= REQUIRED WORK =
Would you quote the material below from its first line through the line containing "The starting design is", exactly and with both ends included?

>>>

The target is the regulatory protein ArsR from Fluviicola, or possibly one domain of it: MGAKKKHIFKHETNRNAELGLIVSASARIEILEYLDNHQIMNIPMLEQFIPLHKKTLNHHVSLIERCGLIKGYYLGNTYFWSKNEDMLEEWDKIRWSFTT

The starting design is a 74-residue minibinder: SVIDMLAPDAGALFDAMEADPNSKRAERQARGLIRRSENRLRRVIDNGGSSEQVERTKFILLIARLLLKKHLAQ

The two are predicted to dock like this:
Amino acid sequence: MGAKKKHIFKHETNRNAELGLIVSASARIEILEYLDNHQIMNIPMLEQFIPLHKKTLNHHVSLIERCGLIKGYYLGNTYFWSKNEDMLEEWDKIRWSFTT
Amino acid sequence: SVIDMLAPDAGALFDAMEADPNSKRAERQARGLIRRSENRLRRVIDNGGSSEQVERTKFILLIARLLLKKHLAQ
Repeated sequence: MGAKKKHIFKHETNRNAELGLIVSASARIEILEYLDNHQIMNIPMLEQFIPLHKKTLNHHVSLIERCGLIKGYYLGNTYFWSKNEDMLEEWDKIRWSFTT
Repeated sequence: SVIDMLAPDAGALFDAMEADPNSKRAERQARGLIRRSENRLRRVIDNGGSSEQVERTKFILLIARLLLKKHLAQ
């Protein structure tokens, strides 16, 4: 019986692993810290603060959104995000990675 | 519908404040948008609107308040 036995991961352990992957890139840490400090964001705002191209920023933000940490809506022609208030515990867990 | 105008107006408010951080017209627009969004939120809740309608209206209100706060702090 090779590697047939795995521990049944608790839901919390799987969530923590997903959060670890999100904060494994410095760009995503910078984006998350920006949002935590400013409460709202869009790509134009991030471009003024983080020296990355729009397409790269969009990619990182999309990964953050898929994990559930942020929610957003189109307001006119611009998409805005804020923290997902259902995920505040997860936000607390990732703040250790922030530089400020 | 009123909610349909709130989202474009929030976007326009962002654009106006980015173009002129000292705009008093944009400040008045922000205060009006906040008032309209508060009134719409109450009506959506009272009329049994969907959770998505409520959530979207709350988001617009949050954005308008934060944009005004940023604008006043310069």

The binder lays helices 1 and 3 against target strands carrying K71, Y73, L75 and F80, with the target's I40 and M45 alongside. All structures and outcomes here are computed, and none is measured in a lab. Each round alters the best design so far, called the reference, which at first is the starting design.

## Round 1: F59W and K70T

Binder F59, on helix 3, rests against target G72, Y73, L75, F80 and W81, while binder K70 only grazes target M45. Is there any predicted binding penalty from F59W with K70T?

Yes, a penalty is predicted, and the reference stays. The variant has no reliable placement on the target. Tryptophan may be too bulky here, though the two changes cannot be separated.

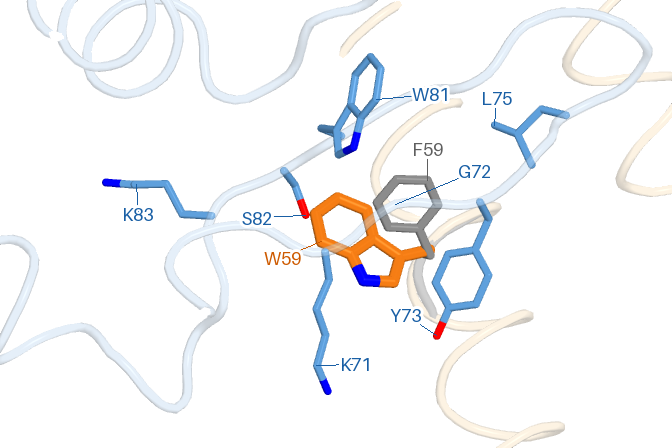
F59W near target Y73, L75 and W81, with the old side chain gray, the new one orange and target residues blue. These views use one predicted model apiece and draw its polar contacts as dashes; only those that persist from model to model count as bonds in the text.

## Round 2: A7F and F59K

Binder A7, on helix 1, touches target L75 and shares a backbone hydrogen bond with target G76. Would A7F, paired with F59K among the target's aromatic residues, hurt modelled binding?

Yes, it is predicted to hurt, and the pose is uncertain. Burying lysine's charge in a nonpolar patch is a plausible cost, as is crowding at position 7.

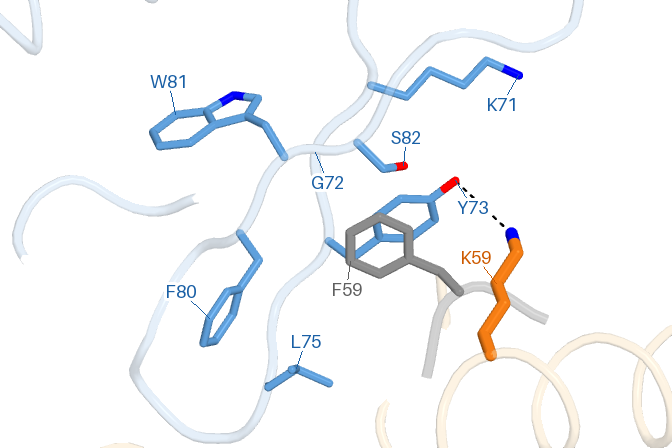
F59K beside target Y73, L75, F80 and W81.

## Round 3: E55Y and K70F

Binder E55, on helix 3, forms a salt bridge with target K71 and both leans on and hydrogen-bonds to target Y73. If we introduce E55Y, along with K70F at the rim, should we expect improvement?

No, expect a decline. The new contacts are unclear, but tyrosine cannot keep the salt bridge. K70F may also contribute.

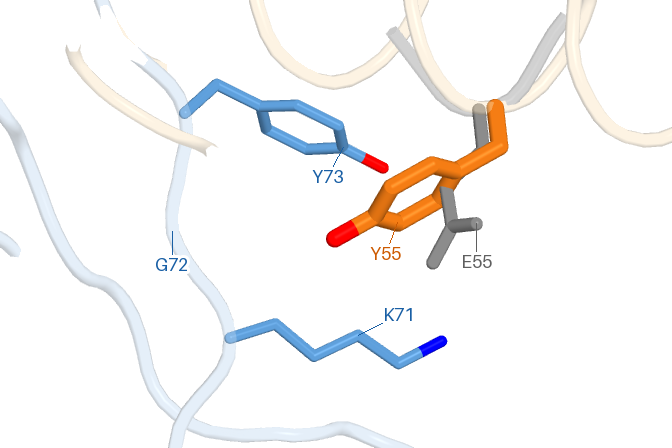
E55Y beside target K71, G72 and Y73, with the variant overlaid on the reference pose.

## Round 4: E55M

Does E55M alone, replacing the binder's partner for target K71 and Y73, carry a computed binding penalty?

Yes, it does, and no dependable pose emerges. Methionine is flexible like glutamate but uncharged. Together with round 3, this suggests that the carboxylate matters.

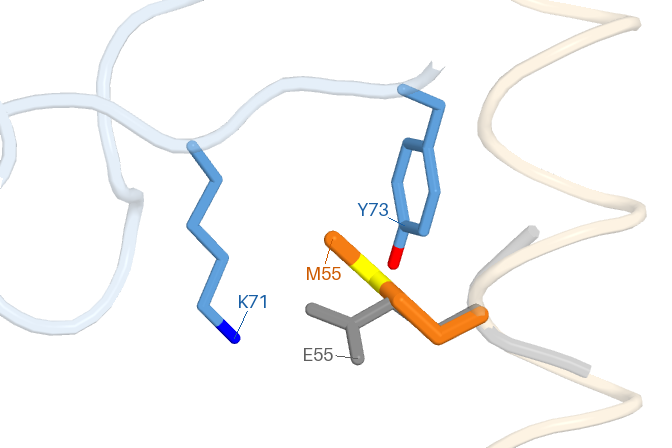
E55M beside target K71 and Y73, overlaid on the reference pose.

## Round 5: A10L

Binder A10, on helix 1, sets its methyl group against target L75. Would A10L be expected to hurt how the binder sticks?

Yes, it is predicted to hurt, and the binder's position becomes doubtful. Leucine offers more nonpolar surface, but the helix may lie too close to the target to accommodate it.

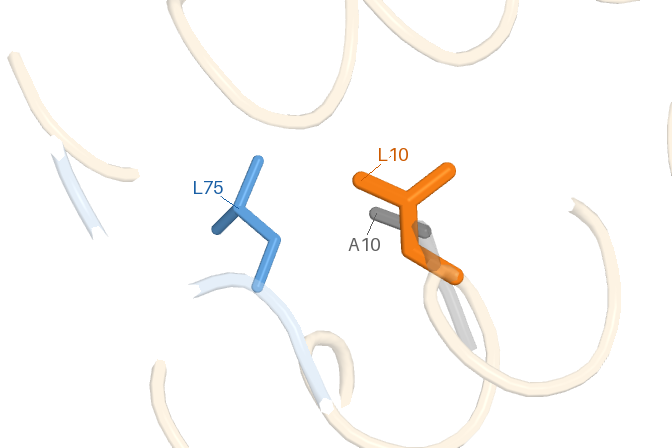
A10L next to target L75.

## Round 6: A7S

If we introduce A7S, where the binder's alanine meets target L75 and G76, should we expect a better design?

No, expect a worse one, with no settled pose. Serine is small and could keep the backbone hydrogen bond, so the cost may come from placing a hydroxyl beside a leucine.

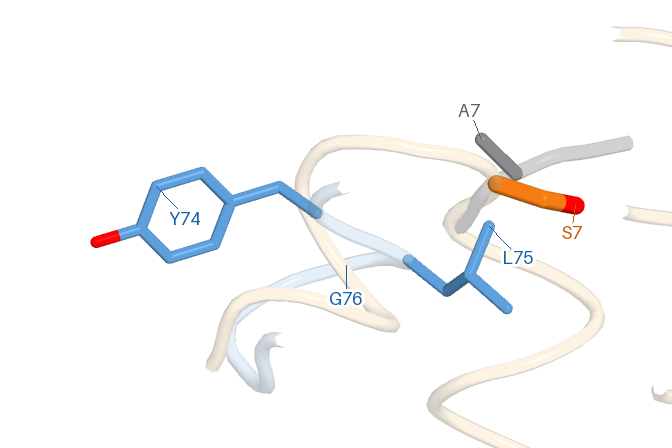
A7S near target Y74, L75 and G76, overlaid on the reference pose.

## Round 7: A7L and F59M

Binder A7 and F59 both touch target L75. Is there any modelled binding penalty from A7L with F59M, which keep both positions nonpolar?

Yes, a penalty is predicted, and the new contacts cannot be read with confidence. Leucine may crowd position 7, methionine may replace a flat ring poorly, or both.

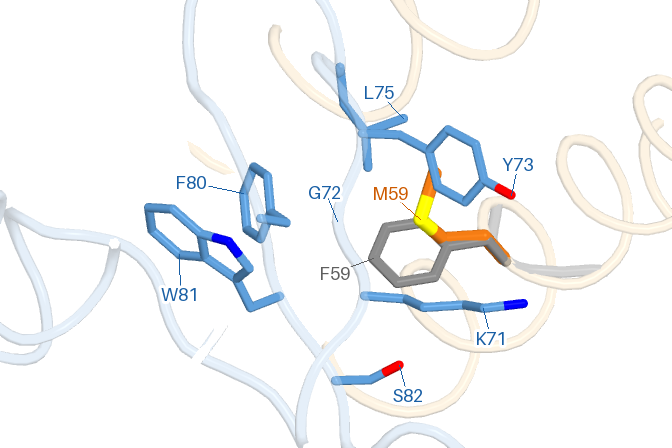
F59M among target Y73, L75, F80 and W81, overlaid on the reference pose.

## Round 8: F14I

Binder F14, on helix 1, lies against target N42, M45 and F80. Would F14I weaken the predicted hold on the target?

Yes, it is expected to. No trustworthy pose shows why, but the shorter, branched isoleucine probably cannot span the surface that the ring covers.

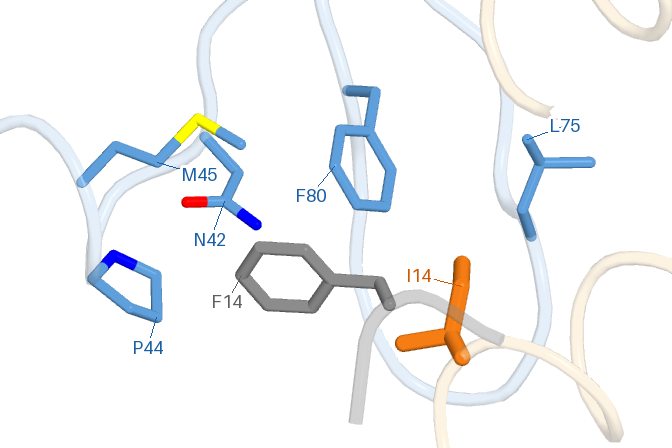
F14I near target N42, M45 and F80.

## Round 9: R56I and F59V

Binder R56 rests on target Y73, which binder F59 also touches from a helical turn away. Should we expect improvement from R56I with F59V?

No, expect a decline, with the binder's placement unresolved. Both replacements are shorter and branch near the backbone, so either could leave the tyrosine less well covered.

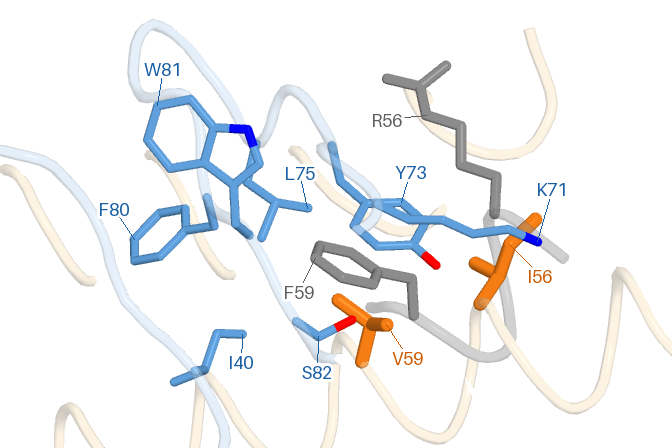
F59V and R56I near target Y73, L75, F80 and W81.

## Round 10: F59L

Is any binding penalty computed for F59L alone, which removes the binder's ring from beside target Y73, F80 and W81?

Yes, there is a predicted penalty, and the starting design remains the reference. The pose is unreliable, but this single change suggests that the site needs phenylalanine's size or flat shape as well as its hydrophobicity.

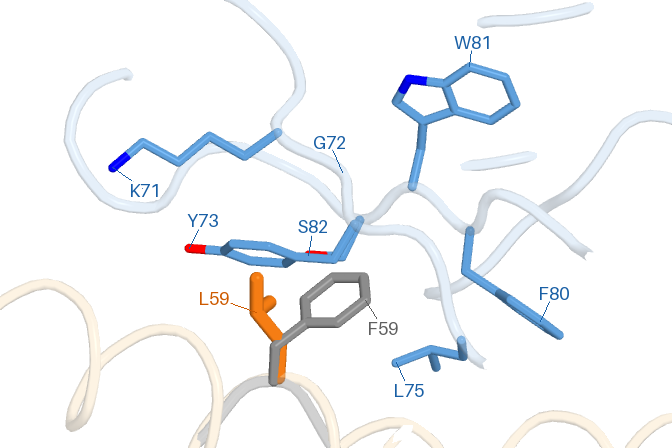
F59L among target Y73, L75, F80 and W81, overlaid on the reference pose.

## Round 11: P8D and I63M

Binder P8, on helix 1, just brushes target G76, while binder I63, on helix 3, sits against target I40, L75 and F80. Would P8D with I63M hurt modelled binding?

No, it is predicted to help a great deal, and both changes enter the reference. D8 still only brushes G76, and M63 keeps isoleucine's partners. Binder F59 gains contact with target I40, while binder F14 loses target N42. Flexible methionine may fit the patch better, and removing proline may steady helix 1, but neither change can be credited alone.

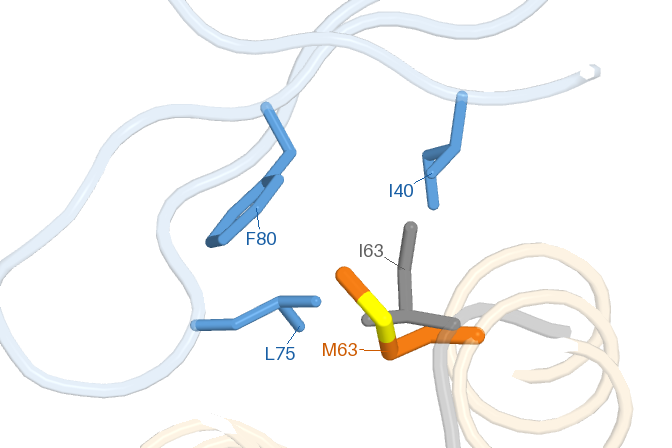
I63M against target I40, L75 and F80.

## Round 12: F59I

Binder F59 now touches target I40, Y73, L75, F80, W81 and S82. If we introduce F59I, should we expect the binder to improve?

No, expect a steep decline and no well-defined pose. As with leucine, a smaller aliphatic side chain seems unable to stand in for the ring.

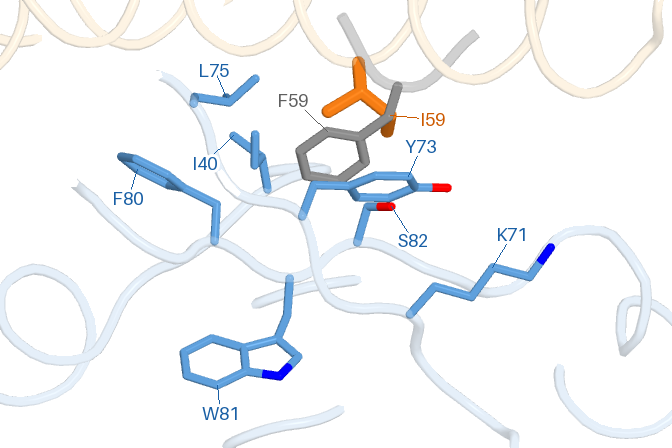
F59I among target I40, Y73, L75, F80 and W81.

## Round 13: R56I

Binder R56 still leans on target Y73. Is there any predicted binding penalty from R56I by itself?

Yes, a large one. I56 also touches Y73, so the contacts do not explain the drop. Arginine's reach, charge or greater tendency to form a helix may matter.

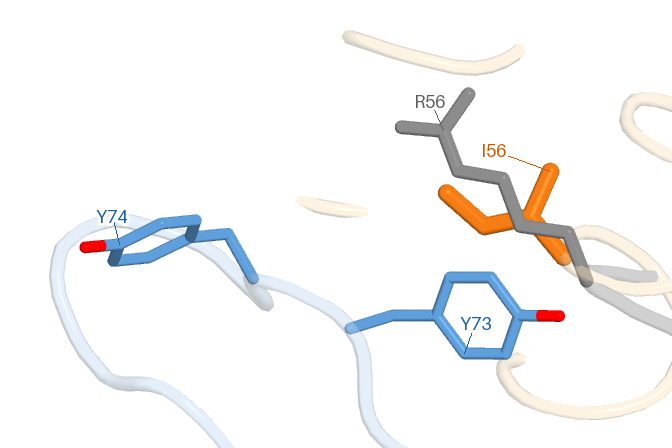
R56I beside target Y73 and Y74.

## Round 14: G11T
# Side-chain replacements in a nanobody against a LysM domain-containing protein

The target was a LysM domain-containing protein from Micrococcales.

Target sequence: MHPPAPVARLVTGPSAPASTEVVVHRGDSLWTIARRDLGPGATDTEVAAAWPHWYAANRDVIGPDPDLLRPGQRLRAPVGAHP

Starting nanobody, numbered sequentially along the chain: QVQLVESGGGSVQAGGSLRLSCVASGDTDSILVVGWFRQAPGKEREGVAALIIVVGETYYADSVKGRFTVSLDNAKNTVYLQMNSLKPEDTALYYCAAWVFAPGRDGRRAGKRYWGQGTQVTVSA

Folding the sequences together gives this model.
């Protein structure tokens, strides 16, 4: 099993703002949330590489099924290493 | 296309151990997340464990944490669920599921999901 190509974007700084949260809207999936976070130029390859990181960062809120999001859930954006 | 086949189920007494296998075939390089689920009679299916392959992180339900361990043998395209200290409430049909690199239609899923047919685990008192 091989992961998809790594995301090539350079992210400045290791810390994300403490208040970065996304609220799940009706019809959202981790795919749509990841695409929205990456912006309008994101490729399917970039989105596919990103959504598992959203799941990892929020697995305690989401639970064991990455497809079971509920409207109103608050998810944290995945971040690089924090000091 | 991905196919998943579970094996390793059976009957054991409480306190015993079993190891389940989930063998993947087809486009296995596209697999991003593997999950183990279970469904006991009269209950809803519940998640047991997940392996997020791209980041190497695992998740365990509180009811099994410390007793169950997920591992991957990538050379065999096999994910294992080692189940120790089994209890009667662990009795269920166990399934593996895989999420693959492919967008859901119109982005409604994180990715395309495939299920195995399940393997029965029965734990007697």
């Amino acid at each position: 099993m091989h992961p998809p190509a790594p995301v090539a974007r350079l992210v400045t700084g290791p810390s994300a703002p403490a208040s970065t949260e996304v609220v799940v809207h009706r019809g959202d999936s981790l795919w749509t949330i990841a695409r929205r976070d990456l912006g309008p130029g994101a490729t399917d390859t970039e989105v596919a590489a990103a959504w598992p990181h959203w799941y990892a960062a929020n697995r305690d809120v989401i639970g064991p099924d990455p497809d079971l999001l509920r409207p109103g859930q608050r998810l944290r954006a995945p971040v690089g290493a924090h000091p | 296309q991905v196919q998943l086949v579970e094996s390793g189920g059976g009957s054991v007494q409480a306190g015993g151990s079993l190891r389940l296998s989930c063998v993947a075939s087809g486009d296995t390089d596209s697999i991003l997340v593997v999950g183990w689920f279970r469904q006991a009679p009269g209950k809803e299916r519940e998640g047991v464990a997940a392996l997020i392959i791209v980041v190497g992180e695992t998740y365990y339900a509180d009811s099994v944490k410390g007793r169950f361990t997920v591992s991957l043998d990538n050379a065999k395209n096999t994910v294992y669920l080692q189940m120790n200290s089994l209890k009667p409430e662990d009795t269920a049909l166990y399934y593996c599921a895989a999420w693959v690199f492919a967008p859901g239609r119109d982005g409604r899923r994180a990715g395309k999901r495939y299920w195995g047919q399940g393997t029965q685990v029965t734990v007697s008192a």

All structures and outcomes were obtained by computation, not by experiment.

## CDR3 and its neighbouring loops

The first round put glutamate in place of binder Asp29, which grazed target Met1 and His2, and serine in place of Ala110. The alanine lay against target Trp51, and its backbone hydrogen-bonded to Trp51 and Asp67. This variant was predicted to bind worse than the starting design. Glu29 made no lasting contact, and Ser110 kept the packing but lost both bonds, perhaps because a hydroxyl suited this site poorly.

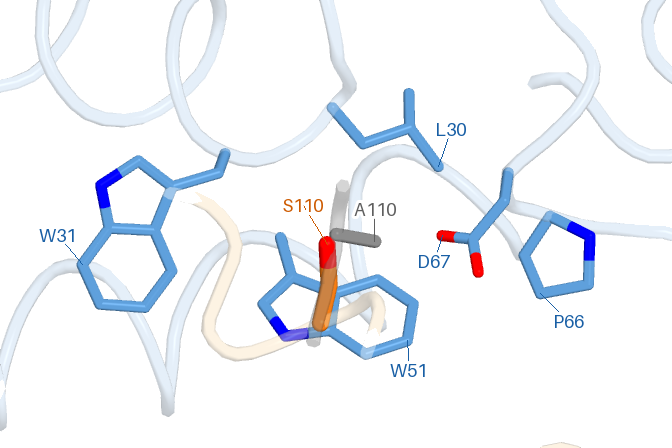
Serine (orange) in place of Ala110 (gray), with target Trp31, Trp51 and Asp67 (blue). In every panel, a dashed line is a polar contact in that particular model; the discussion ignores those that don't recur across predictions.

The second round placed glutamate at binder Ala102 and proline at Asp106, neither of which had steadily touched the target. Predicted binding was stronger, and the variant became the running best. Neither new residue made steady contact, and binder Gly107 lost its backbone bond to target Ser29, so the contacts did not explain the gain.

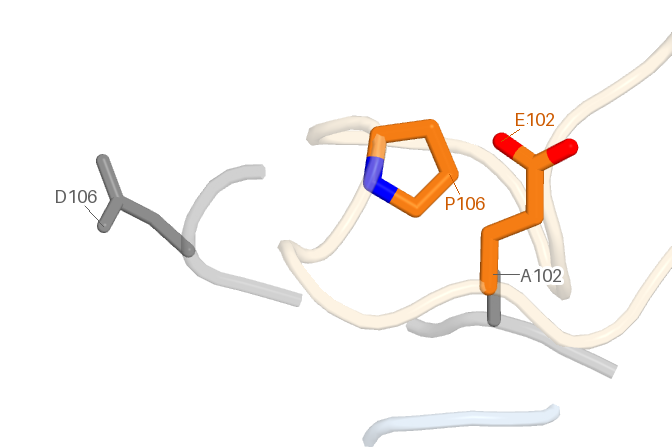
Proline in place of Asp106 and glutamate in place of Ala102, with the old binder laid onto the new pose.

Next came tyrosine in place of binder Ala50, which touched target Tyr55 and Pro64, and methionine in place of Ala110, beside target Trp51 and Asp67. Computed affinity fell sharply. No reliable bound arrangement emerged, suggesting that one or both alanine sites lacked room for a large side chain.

<<<

= SOLUTION TO THIS TASK =
The target is the regulatory protein ArsR from Fluviicola, or possibly one domain of it: MGAKKKHIFKHETNRNAELGLIVSASARIEILEYLDNHQIMNIPMLEQFIPLHKKTLNHHVSLIERCGLIKGYYLGNTYFWSKNEDMLEEWDKIRWSFTT

The starting design is a 74-residue minibinder: SVIDMLAPDAGALFDAMEADPNSKRAERQARGLIRRSENRLRRVIDNGGSSEQVERTKFILLIARLLLKKHLAQ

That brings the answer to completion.